#### [GIVEN RECORDS]
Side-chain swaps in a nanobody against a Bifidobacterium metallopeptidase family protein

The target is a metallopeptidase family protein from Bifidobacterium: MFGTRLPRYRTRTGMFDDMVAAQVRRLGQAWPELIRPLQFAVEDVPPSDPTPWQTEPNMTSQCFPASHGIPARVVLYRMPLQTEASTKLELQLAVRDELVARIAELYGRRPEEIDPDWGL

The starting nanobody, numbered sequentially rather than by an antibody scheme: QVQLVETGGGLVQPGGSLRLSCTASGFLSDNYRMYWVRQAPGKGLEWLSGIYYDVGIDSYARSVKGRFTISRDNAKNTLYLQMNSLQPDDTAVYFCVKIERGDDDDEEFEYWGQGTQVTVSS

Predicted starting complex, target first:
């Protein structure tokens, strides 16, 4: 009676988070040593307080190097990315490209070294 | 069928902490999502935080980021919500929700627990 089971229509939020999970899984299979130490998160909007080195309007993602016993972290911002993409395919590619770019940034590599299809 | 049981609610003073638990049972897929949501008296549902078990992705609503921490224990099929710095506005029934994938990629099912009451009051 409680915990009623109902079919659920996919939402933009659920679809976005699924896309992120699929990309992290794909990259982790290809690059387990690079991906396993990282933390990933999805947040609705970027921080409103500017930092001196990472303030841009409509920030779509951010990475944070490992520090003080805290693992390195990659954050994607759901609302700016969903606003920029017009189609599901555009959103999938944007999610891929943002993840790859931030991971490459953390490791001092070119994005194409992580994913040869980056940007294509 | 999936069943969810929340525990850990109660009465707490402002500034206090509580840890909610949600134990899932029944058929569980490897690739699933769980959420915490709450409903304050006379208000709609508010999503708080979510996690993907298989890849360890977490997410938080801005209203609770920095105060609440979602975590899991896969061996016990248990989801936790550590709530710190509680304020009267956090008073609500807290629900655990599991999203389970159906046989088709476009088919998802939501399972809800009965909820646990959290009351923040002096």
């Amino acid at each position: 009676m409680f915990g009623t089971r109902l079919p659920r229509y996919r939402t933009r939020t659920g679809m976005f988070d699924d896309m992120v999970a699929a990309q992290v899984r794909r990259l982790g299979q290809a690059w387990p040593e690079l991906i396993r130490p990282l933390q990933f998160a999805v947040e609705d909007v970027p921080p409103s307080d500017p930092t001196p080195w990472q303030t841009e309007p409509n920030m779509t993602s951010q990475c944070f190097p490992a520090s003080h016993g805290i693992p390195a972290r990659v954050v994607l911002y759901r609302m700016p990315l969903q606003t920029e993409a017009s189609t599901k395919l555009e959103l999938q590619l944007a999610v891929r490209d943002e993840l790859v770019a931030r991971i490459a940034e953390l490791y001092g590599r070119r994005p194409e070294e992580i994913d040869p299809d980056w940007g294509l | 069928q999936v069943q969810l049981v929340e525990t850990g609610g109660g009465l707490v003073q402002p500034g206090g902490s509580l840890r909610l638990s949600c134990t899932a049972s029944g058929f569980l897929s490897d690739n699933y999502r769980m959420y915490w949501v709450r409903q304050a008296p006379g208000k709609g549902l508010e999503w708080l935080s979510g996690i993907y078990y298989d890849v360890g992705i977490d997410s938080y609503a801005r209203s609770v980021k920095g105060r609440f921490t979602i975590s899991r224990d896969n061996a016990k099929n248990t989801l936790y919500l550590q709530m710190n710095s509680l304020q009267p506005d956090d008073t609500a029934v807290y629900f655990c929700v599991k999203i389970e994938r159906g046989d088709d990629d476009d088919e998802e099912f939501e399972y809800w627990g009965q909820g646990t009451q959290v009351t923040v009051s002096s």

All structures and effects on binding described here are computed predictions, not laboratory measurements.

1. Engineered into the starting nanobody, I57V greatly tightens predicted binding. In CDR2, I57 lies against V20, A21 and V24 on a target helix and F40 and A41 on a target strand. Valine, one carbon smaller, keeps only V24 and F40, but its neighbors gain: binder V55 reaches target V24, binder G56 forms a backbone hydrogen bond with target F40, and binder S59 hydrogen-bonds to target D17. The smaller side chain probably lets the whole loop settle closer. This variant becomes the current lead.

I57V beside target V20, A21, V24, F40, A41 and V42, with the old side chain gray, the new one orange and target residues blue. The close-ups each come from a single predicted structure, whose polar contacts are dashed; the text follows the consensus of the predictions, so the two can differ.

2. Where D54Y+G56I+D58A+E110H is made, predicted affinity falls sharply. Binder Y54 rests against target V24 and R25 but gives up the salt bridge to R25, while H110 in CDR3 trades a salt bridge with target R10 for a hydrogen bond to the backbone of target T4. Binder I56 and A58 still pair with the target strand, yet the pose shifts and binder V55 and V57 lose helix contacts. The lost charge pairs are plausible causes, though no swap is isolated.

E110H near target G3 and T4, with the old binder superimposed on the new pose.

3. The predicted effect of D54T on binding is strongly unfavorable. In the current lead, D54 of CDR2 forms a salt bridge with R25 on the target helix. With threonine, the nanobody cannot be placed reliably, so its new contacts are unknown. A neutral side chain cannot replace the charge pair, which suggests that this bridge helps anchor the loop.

#### [REQUIRED ACTION]
Return all of the material precisely as written.

#### [TASK RESULT]
Side-chain swaps in a nanobody against a Bifidobacterium metallopeptidase family protein

The target is a metallopeptidase family protein from Bifidobacterium: MFGTRLPRYRTRTGMFDDMVAAQVRRLGQAWPELIRPLQFAVEDVPPSDPTPWQTEPNMTSQCFPASHGIPARVVLYRMPLQTEASTKLELQLAVRDELVARIAELYGRRPEEIDPDWGL

The starting nanobody, numbered sequentially rather than by an antibody scheme: QVQLVETGGGLVQPGGSLRLSCTASGFLSDNYRMYWVRQAPGKGLEWLSGIYYDVGIDSYARSVKGRFTISRDNAKNTLYLQMNSLQPDDTAVYFCVKIERGDDDDEEFEYWGQGTQVTVSS

Predicted starting complex, target first:
């Protein structure tokens, strides 16, 4: 009676988070040593307080190097990315490209070294 | 069928902490999502935080980021919500929700627990 089971229509939020999970899984299979130490998160909007080195309007993602016993972290911002993409395919590619770019940034590599299809 | 049981609610003073638990049972897929949501008296549902078990992705609503921490224990099929710095506005029934994938990629099912009451009051 409680915990009623109902079919659920996919939402933009659920679809976005699924896309992120699929990309992290794909990259982790290809690059387990690079991906396993990282933390990933999805947040609705970027921080409103500017930092001196990472303030841009409509920030779509951010990475944070490992520090003080805290693992390195990659954050994607759901609302700016969903606003920029017009189609599901555009959103999938944007999610891929943002993840790859931030991971490459953390490791001092070119994005194409992580994913040869980056940007294509 | 999936069943969810929340525990850990109660009465707490402002500034206090509580840890909610949600134990899932029944058929569980490897690739699933769980959420915490709450409903304050006379208000709609508010999503708080979510996690993907298989890849360890977490997410938080801005209203609770920095105060609440979602975590899991896969061996016990248990989801936790550590709530710190509680304020009267956090008073609500807290629900655990599991999203389970159906046989088709476009088919998802939501399972809800009965909820646990959290009351923040002096």
């Amino acid at each position: 009676m409680f915990g009623t089971r109902l079919p659920r229509y996919r939402t933009r939020t659920g679809m976005f988070d699924d896309m992120v999970a699929a990309q992290v899984r794909r990259l982790g299979q290809a690059w387990p040593e690079l991906i396993r130490p990282l933390q990933f998160a999805v947040e609705d909007v970027p921080p409103s307080d500017p930092t001196p080195w990472q303030t841009e309007p409509n920030m779509t993602s951010q990475c944070f190097p490992a520090s003080h016993g805290i693992p390195a972290r990659v954050v994607l911002y759901r609302m700016p990315l969903q606003t920029e993409a017009s189609t599901k395919l555009e959103l999938q590619l944007a999610v891929r490209d943002e993840l790859v770019a931030r991971i490459a940034e953390l490791y001092g590599r070119r994005p194409e070294e992580i994913d040869p299809d980056w940007g294509l | 069928q999936v069943q969810l049981v929340e525990t850990g609610g109660g009465l707490v003073q402002p500034g206090g902490s509580l840890r909610l638990s949600c134990t899932a049972s029944g058929f569980l897929s490897d690739n699933y999502r769980m959420y915490w949501v709450r409903q304050a008296p006379g208000k709609g549902l508010e999503w708080l935080s979510g996690i993907y078990y298989d890849v360890g992705i977490d997410s938080y609503a801005r209203s609770v980021k920095g105060r609440f921490t979602i975590s899991r224990d896969n061996a016990k099929n248990t989801l936790y919500l550590q709530m710190n710095s509680l304020q009267p506005d956090d008073t609500a029934v807290y629900f655990c929700v599991k999203i389970e994938r159906g046989d088709d990629d476009d088919e998802e099912f939501e399972y809800w627990g009965q909820g646990t009451q959290v009351t923040v009051s002096s």

All structures and effects on binding described here are computed predictions, not laboratory measurements.

1. Engineered into the starting nanobody, I57V greatly tightens predicted binding. In CDR2, I57 lies against V20, A21 and V24 on a target helix and F40 and A41 on a target strand. Valine, one carbon smaller, keeps only V24 and F40, but its neighbors gain: binder V55 reaches target V24, binder G56 forms a backbone hydrogen bond with target F40, and binder S59 hydrogen-bonds to target D17. The smaller side chain probably lets the whole loop settle closer. This variant becomes the current lead.

I57V beside target V20, A21, V24, F40, A41 and V42, with the old side chain gray, the new one orange and target residues blue. The close-ups each come from a single predicted structure, whose polar contacts are dashed; the text follows the consensus of the predictions, so the two can differ.

2. Where D54Y+G56I+D58A+E110H is made, predicted affinity falls sharply. Binder Y54 rests against target V24 and R25 but gives up the salt bridge to R25, while H110 in CDR3 trades a salt bridge with target R10 for a hydrogen bond to the backbone of target T4. Binder I56 and A58 still pair with the target strand, yet the pose shifts and binder V55 and V57 lose helix contacts. The lost charge pairs are plausible causes, though no swap is isolated.

E110H near target G3 and T4, with the old binder superimposed on the new pose.

3. The predicted effect of D54T on binding is strongly unfavorable. In the current lead, D54 of CDR2 forms a salt bridge with R25 on the target helix. With threonine, the nanobody cannot be placed reliably, so its new contacts are unknown. A neutral side chain cannot replace the charge pair, which suggests that this bridge helps anchor the loop.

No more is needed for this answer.